• INFORMATION PROVIDED
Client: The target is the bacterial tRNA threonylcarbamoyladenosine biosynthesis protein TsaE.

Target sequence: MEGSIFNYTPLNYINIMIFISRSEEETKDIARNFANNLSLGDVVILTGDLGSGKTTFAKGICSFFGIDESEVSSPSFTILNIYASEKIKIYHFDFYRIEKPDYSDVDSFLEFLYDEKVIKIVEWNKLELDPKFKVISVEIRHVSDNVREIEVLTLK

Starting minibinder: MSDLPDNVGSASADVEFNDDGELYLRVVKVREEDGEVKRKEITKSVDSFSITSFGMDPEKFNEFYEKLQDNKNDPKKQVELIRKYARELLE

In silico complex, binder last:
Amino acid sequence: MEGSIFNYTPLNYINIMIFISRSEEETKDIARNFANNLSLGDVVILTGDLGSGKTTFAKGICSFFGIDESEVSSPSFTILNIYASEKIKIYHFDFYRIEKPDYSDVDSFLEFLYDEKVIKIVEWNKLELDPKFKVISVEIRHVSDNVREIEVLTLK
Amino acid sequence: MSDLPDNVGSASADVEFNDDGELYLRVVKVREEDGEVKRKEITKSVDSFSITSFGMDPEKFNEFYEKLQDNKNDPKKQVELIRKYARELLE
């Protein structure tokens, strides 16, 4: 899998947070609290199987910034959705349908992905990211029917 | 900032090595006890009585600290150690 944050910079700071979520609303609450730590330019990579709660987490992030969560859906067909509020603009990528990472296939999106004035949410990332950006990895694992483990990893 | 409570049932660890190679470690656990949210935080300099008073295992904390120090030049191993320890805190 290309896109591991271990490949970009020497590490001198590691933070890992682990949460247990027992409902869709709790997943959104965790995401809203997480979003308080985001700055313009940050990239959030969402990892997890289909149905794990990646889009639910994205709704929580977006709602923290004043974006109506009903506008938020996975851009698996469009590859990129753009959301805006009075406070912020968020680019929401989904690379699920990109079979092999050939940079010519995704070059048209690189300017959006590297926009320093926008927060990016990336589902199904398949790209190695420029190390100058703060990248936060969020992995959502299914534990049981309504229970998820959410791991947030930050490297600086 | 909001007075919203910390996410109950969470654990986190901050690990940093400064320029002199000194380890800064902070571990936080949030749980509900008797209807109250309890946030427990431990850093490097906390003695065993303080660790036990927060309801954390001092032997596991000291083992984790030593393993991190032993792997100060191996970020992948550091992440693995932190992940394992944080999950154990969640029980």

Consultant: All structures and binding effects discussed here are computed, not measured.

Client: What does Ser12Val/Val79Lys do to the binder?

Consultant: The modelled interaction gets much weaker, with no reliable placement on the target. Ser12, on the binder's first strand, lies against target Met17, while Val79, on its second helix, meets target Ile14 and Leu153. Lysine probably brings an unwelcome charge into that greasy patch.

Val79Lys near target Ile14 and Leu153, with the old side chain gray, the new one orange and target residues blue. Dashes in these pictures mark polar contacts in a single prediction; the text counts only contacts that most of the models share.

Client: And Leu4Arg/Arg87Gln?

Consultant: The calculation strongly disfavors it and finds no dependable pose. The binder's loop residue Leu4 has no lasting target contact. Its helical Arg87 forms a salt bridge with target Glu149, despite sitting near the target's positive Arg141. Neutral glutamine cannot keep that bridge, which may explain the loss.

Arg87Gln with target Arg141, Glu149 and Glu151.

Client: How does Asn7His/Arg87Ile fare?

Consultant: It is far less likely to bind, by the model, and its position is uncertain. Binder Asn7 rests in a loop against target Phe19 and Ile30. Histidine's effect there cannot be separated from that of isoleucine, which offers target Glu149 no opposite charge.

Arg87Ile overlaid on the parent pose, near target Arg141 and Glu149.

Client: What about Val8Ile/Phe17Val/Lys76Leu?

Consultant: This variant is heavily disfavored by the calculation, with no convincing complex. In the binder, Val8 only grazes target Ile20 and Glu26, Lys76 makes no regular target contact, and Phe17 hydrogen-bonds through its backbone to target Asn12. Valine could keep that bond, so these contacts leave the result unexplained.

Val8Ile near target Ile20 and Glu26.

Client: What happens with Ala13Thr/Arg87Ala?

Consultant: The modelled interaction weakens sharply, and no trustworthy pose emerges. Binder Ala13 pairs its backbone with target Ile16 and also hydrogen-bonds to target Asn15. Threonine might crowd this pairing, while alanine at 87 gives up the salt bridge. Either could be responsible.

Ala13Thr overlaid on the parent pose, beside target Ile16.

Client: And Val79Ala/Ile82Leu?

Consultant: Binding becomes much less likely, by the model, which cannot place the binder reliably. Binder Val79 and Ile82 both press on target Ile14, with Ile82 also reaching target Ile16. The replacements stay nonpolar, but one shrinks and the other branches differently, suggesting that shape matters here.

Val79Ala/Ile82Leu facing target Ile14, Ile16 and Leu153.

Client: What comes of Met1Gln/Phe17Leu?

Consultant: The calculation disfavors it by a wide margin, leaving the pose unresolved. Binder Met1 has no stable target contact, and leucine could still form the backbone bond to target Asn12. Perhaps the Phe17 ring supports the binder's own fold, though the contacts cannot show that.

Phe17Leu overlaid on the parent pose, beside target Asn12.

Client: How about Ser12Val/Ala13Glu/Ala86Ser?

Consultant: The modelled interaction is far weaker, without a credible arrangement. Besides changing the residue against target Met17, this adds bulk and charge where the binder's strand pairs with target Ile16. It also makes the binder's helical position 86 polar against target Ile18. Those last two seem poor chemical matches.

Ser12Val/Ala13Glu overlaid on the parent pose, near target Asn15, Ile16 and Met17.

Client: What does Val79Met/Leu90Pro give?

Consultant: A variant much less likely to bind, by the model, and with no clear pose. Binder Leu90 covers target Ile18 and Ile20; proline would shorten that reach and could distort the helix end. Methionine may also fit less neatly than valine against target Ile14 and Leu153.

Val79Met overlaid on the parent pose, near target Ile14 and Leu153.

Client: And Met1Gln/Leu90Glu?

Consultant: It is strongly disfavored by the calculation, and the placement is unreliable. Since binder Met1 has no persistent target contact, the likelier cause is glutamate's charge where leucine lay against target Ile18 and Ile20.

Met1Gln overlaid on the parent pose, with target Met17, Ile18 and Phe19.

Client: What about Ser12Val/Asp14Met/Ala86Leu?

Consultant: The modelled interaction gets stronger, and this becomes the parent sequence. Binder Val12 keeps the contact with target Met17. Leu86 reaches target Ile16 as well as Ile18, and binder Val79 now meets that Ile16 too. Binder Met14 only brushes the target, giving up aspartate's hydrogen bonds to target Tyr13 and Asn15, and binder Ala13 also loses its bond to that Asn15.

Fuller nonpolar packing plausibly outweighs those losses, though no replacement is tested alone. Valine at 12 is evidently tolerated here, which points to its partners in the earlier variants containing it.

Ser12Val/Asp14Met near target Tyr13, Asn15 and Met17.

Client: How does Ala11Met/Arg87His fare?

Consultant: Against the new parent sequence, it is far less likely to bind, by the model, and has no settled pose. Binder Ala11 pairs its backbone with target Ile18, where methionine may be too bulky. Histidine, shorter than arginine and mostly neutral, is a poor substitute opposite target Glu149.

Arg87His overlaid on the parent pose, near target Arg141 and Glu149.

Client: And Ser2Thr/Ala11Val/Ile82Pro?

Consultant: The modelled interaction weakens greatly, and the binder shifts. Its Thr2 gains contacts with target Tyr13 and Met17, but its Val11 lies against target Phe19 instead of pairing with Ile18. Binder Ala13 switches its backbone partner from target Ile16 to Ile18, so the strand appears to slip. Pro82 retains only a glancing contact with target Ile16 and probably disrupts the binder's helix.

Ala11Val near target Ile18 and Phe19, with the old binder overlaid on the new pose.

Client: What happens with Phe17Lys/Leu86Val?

• EXERCISE
Everything from the line with "Val8Ile near target Ile20 and Glu26." through the line with "Client: And Val79Ala/Ile82Leu?" should be written out exactly as it appears above, end lines included, and nothing outside that range.

• RESPONSE
Val8Ile near target Ile20 and Glu26.

Client: What happens with Ala13Thr/Arg87Ala?

Consultant: The modelled interaction weakens sharply, and no trustworthy pose emerges. Binder Ala13 pairs its backbone with target Ile16 and also hydrogen-bonds to target Asn15. Threonine might crowd this pairing, while alanine at 87 gives up the salt bridge. Either could be responsible.

Ala13Thr overlaid on the parent pose, beside target Ile16.

Client: And Val79Ala/Ile82Leu?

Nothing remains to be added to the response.